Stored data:
*** Block opens ***
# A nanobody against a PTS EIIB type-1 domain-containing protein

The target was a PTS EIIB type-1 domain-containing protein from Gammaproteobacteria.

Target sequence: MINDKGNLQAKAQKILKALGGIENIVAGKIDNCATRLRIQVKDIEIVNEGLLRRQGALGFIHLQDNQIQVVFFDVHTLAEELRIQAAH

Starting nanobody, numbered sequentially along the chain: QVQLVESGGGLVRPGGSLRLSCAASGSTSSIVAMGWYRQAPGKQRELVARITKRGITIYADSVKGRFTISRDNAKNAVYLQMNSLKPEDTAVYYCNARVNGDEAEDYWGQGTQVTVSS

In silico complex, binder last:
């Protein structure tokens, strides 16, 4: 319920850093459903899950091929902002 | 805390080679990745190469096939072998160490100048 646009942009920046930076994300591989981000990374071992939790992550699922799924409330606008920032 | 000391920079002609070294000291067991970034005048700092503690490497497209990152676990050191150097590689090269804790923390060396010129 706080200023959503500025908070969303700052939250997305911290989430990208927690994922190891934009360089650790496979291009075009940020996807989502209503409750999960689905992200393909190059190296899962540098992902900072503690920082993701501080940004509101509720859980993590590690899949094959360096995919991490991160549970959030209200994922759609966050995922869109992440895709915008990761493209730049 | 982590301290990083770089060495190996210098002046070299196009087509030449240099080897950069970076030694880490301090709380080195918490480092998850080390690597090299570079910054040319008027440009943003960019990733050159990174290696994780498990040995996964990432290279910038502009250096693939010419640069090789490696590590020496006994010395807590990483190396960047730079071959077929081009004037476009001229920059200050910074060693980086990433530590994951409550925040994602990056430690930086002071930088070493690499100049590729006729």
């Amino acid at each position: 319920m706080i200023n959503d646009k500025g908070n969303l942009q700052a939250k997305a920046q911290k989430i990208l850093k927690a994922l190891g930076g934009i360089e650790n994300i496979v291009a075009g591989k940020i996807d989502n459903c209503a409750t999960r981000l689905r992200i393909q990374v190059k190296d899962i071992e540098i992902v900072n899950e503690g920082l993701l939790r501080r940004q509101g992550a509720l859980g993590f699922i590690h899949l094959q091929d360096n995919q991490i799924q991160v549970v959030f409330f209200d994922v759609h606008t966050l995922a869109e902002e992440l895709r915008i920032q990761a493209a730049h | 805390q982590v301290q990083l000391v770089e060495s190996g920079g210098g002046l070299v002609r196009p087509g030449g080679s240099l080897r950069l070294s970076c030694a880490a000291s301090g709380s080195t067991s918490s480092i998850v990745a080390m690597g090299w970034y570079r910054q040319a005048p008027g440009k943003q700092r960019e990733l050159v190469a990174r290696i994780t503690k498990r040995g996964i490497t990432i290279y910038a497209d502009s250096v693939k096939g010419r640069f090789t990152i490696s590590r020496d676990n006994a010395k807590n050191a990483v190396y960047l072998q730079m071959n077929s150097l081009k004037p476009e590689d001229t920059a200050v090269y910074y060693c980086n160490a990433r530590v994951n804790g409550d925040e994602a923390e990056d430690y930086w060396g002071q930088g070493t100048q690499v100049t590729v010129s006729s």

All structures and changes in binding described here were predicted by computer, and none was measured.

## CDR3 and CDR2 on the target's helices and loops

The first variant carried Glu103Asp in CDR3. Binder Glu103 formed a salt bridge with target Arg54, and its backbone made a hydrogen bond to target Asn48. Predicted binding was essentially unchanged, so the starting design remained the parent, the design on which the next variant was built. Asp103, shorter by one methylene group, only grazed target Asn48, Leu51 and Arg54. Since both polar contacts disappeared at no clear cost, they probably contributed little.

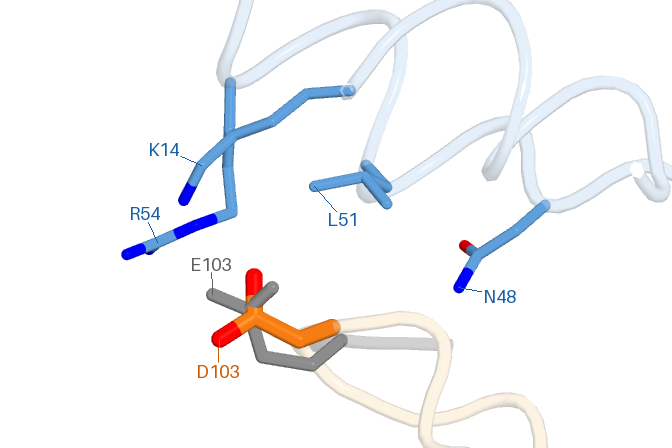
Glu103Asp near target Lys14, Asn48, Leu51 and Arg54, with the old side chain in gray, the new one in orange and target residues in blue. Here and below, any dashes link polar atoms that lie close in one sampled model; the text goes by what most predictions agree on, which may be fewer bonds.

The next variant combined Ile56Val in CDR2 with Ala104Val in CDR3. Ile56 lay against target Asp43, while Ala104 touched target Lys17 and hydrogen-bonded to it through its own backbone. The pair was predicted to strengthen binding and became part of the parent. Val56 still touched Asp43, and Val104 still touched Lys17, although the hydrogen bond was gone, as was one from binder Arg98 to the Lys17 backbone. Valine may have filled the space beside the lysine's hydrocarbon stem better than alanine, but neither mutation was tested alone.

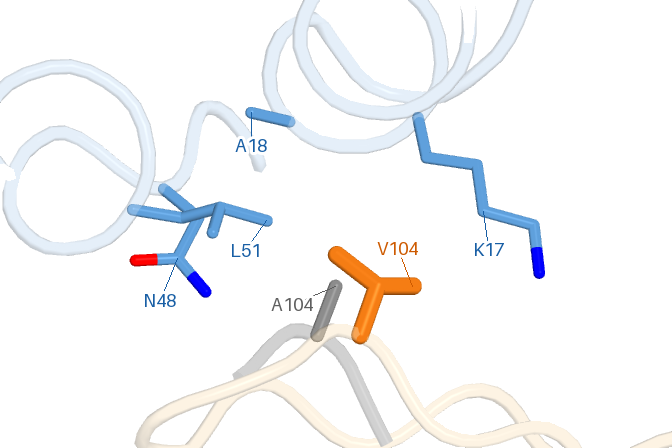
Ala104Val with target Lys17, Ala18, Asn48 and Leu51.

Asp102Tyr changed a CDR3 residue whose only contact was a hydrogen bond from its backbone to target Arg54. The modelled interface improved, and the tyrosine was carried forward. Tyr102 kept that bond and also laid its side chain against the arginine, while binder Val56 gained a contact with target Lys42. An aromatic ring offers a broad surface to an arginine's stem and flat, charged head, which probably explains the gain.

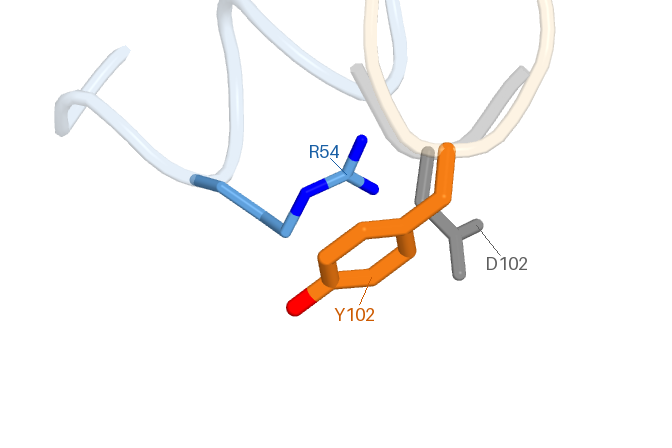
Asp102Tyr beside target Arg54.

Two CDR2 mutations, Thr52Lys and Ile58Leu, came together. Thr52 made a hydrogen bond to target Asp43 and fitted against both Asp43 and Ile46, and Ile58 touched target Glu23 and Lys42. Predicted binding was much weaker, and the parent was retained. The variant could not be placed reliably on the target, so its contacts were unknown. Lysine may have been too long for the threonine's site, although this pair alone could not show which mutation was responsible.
*** Block closes ***
In the records above, how many lines contain the word "parent"? State only the number.

3